Synthesis of Stoichiometric Pyrite Photovoltaic Absorbers

化学计量黄铁矿光伏吸收剂的合成

• 批准号: 1207294
• 负责人: Colin Wolden
• 金额: $ 19.6万
• 依托单位: Colorado School of Mines
• 依托单位国家: 美国
• 项目类别: Continuing Grant
• 财政年份: 2012
• 资助国家: 美国
• 起止时间: 2012-06-01 至 2015-05-31
• 项目状态: 已结题
• 来源: https://www.nsf.gov/awardsearch/showAward?AWD_ID=1207294&HistoricalAwards=false
• 关键词: Synthesis; Stoichiometric; Pyrite; Photovoltaic; Absorbers

TECHNICAL SUMMARY:Two strategies will be pursued to produce phase-pure pyrite (beta-FeS2) in a thin film form.

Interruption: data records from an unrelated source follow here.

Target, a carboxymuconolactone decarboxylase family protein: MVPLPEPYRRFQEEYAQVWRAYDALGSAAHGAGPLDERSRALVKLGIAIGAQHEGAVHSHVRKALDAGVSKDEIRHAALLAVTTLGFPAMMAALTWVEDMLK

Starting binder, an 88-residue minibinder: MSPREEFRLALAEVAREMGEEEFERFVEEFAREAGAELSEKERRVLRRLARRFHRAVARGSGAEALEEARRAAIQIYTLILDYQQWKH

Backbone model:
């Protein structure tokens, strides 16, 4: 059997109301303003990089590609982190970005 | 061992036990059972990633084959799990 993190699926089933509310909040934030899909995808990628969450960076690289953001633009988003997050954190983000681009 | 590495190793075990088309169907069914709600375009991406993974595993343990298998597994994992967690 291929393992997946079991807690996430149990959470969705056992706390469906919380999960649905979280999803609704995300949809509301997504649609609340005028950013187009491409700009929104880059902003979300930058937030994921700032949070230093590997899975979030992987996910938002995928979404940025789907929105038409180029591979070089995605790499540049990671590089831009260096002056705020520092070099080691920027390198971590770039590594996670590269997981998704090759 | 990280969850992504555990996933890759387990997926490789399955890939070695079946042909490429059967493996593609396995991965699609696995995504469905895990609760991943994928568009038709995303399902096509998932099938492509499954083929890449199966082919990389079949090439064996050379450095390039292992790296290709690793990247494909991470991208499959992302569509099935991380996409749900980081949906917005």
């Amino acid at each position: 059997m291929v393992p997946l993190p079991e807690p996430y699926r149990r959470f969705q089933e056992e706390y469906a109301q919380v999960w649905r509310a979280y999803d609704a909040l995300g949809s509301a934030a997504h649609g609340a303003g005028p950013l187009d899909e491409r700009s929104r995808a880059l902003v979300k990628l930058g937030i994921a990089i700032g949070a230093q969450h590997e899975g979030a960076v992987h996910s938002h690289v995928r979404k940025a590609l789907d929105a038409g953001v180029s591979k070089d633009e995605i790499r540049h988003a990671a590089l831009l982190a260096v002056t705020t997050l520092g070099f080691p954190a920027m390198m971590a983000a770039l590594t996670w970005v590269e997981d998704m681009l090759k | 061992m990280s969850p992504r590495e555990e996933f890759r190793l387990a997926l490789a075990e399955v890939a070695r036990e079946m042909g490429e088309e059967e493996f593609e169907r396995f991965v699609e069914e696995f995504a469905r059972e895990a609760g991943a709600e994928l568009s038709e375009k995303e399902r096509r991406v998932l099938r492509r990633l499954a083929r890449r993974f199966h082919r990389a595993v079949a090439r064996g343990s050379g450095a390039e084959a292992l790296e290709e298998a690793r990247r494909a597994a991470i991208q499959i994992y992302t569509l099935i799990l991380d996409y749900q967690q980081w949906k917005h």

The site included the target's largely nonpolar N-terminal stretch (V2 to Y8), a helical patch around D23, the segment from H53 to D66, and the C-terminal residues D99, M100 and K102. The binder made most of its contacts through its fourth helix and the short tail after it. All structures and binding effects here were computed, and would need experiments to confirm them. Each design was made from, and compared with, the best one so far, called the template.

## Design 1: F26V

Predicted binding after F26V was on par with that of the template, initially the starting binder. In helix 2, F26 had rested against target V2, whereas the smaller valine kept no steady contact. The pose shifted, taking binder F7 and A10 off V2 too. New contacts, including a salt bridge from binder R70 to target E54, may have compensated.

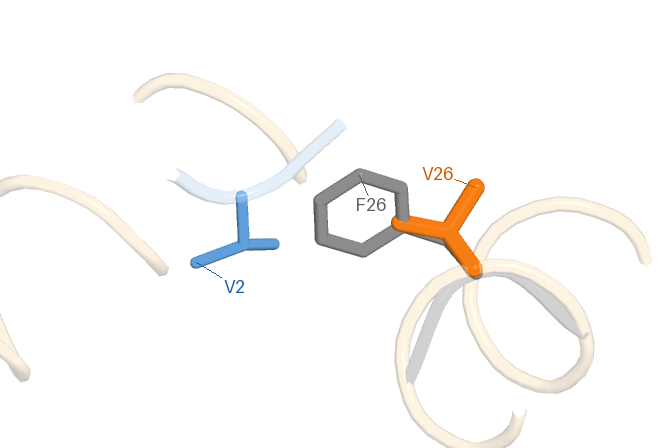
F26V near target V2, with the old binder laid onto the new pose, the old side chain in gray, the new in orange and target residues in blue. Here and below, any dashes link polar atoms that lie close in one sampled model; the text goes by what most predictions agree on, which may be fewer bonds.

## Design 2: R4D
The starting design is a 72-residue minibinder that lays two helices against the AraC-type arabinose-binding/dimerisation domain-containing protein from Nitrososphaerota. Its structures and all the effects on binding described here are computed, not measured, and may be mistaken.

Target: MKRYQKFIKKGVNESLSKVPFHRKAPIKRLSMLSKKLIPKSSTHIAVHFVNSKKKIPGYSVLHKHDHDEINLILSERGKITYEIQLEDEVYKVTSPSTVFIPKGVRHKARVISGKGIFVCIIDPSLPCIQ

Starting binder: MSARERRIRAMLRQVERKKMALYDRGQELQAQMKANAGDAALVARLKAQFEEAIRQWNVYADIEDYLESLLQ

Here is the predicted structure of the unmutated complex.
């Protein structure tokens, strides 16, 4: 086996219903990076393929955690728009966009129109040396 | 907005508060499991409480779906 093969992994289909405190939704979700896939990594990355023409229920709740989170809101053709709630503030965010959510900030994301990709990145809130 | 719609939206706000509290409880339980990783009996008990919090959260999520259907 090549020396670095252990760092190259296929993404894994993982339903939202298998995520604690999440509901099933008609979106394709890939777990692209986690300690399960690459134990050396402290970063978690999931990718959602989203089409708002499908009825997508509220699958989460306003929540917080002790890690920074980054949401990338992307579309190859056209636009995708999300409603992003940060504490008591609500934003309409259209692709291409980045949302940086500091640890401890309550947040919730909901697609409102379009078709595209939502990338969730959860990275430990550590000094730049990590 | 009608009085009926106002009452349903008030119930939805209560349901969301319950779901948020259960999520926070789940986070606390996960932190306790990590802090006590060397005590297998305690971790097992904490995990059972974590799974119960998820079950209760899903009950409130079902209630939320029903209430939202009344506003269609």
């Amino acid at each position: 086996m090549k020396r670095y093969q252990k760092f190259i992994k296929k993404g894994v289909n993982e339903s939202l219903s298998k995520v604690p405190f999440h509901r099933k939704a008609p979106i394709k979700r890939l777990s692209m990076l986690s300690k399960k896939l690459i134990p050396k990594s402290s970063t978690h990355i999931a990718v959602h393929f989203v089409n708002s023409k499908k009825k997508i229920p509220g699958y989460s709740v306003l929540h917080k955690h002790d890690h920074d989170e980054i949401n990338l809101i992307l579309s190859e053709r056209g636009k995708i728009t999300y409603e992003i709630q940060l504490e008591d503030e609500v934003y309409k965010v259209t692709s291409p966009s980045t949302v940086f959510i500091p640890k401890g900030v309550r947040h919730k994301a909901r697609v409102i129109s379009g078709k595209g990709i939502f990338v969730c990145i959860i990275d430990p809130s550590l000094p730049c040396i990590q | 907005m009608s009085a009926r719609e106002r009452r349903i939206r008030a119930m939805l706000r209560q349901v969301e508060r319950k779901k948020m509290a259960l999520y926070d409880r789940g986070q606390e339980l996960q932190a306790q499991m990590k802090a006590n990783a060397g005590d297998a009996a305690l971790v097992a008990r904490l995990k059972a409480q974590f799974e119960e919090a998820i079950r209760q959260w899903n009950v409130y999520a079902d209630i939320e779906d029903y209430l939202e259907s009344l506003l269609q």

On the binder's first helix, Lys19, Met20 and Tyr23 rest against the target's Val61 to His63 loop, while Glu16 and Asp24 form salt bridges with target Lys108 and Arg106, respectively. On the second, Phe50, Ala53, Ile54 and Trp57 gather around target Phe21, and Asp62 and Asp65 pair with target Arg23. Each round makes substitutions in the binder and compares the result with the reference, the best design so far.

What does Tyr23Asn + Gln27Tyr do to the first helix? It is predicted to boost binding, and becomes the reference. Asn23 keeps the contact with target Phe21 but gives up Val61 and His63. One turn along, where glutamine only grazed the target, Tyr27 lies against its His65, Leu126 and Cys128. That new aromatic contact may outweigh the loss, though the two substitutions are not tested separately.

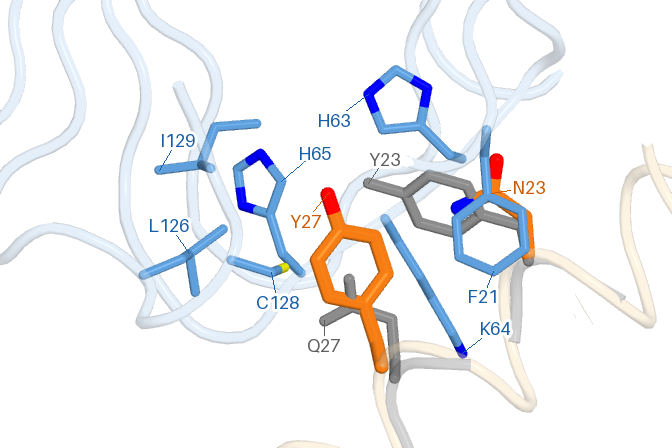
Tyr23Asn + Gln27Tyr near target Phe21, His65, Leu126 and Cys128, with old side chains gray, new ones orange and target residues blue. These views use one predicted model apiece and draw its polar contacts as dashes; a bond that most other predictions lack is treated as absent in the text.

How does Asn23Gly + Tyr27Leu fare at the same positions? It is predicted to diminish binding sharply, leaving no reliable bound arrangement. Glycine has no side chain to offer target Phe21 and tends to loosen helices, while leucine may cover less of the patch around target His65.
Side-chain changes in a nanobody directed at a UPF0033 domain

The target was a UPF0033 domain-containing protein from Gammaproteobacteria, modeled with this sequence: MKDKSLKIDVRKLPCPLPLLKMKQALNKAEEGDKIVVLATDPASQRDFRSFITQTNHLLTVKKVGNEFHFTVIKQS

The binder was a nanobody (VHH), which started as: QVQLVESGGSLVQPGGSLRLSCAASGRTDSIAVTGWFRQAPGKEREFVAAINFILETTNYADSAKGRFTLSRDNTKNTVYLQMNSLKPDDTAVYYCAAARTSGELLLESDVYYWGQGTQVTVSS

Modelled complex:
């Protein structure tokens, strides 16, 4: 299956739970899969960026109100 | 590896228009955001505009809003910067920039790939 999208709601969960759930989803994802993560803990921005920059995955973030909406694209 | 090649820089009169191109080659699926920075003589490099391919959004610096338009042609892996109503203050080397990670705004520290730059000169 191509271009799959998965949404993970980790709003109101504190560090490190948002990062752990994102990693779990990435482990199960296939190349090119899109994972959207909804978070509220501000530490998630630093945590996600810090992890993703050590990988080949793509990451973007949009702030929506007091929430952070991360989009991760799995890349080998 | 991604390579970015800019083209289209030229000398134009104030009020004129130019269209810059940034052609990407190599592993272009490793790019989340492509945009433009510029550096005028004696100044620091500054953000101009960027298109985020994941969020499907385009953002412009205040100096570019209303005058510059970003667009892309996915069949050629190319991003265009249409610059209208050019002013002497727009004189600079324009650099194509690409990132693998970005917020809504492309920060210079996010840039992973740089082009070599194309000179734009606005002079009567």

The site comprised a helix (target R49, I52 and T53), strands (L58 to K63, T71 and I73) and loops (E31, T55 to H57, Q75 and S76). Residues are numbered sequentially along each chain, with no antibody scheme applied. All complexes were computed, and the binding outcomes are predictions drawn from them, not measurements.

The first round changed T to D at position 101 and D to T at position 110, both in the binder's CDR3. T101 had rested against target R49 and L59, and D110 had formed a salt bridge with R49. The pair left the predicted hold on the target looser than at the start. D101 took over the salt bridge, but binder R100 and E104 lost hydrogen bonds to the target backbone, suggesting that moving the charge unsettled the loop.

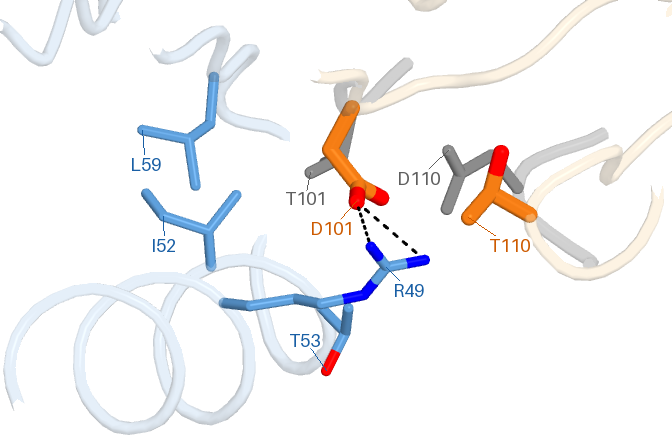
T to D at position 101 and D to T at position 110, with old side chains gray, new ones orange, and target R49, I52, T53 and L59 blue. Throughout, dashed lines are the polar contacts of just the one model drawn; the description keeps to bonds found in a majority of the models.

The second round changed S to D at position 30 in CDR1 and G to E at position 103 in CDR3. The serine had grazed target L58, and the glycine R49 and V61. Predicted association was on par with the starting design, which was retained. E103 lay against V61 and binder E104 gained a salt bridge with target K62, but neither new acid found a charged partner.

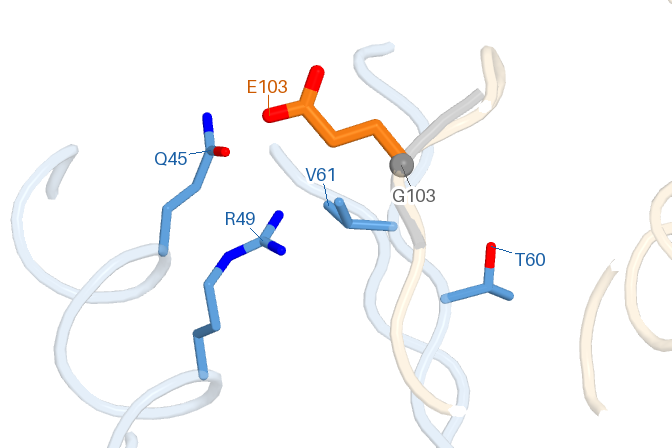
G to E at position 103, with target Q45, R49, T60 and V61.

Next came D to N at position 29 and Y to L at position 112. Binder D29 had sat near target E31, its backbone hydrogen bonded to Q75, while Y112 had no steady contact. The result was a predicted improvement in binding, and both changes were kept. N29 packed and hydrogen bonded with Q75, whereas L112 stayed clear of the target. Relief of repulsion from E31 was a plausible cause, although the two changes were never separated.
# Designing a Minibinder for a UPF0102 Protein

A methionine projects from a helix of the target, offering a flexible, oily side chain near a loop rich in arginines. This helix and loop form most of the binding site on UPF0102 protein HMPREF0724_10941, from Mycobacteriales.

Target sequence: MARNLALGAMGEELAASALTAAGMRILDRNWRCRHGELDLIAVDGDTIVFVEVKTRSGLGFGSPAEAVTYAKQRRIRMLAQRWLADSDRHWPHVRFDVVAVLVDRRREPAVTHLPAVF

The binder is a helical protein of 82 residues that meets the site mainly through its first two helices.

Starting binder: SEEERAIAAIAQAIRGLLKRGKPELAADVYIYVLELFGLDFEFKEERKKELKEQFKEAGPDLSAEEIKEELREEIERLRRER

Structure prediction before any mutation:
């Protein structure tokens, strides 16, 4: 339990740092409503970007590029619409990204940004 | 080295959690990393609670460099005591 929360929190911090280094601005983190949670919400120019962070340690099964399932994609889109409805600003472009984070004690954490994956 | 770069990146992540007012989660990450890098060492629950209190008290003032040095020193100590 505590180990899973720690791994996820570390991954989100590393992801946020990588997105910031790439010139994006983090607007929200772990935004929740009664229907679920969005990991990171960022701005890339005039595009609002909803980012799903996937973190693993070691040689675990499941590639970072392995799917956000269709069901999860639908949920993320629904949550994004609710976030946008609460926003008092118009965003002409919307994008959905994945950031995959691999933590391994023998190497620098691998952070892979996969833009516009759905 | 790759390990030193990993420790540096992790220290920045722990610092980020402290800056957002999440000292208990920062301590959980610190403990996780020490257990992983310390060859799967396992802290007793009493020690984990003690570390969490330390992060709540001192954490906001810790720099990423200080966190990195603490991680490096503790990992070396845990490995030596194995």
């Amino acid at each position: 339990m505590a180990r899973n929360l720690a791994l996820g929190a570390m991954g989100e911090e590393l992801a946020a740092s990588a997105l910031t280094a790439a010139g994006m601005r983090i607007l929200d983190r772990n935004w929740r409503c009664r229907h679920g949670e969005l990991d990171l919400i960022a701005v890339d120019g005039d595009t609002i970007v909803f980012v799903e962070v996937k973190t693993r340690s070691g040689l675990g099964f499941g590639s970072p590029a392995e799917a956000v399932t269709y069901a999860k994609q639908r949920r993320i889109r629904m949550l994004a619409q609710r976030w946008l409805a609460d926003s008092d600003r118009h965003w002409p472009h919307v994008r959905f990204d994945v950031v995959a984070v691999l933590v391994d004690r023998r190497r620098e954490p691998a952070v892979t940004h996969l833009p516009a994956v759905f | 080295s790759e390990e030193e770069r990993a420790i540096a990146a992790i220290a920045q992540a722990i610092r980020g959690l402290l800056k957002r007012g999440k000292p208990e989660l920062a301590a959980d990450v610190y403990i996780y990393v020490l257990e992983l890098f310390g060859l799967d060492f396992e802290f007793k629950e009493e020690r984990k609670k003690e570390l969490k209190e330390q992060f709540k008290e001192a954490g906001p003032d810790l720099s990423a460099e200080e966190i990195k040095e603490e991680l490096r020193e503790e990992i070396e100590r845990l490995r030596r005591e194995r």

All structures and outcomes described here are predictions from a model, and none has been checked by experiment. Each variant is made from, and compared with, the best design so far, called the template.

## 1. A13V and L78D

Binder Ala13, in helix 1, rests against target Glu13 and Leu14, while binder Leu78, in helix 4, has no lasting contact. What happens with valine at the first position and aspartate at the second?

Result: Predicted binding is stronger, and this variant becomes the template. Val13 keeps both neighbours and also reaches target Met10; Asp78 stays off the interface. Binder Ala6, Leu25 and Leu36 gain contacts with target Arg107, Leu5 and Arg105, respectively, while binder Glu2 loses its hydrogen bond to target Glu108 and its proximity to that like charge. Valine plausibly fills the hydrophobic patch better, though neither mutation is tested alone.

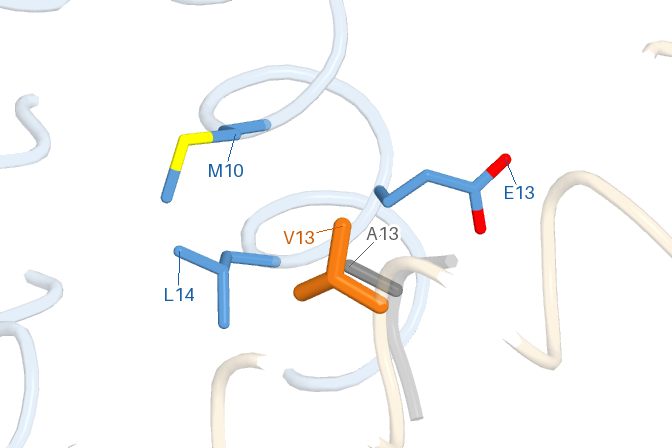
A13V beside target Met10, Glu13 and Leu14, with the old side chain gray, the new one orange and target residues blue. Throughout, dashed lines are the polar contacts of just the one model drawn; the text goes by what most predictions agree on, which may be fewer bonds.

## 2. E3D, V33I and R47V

First, we will leverage our experience activating nanostructured hematite (alpha-Fe2O3) photoanodes for water splitting. Thermodynamics suggest that hematite can be directly transformed to pyrite, bypassing undesired phases that are encountered when using iron as a precursor. The second approach will employ pulsed plasma-enhanced chemical vapor deposition (PECVD), a cyclic technique that provides Angstrom-level control over film thickness. A key element is the use of plasma-assisted fabrication processes to provide enhanced S activity and precise control over exposure. The investigations will be informed by unique in situ diagnostic capabilities and comprehensive evaluation of material properties and device performance. In both cases pyrite will be formed in intimate contact with a conducting tin oxide/hematite structure that will allow interrogation of the opto-electronic performance, in addition to providing an advanced front contact that facilitates device fabrication. NON-TECHNICAL SUMMARY:New low cost, earth abundant solar cell technologies are required to generate the TW levels of power required for sustainability. Pyrite is the most promising semiconductor for solar energy conversion in terms of potential capacity and cost. It is a non-toxic, earth abundant compound that can very efficiently absorb light for photovoltaic applications. Single junction solar cells derived from this material are theoretically capable of 25% efficiency, but the best results obtained in the limited studies to date are 3%. The work described in this proposal will establish the scientific knowledge base required to successfully produce phase-pure pyrite in a thin film form required for photovoltaics. A major contribution of this project will be the education and advanced training of both graduate and undergraduate students in the materials science and advanced processing of inorganic thin film PV. The PI's group will continue their K-12 outreach work, developing workshop materials related to renewable energy for teachers in school districts with large populations of underrepresented students.This project is supported by the Solid State and Materials Chemistry program.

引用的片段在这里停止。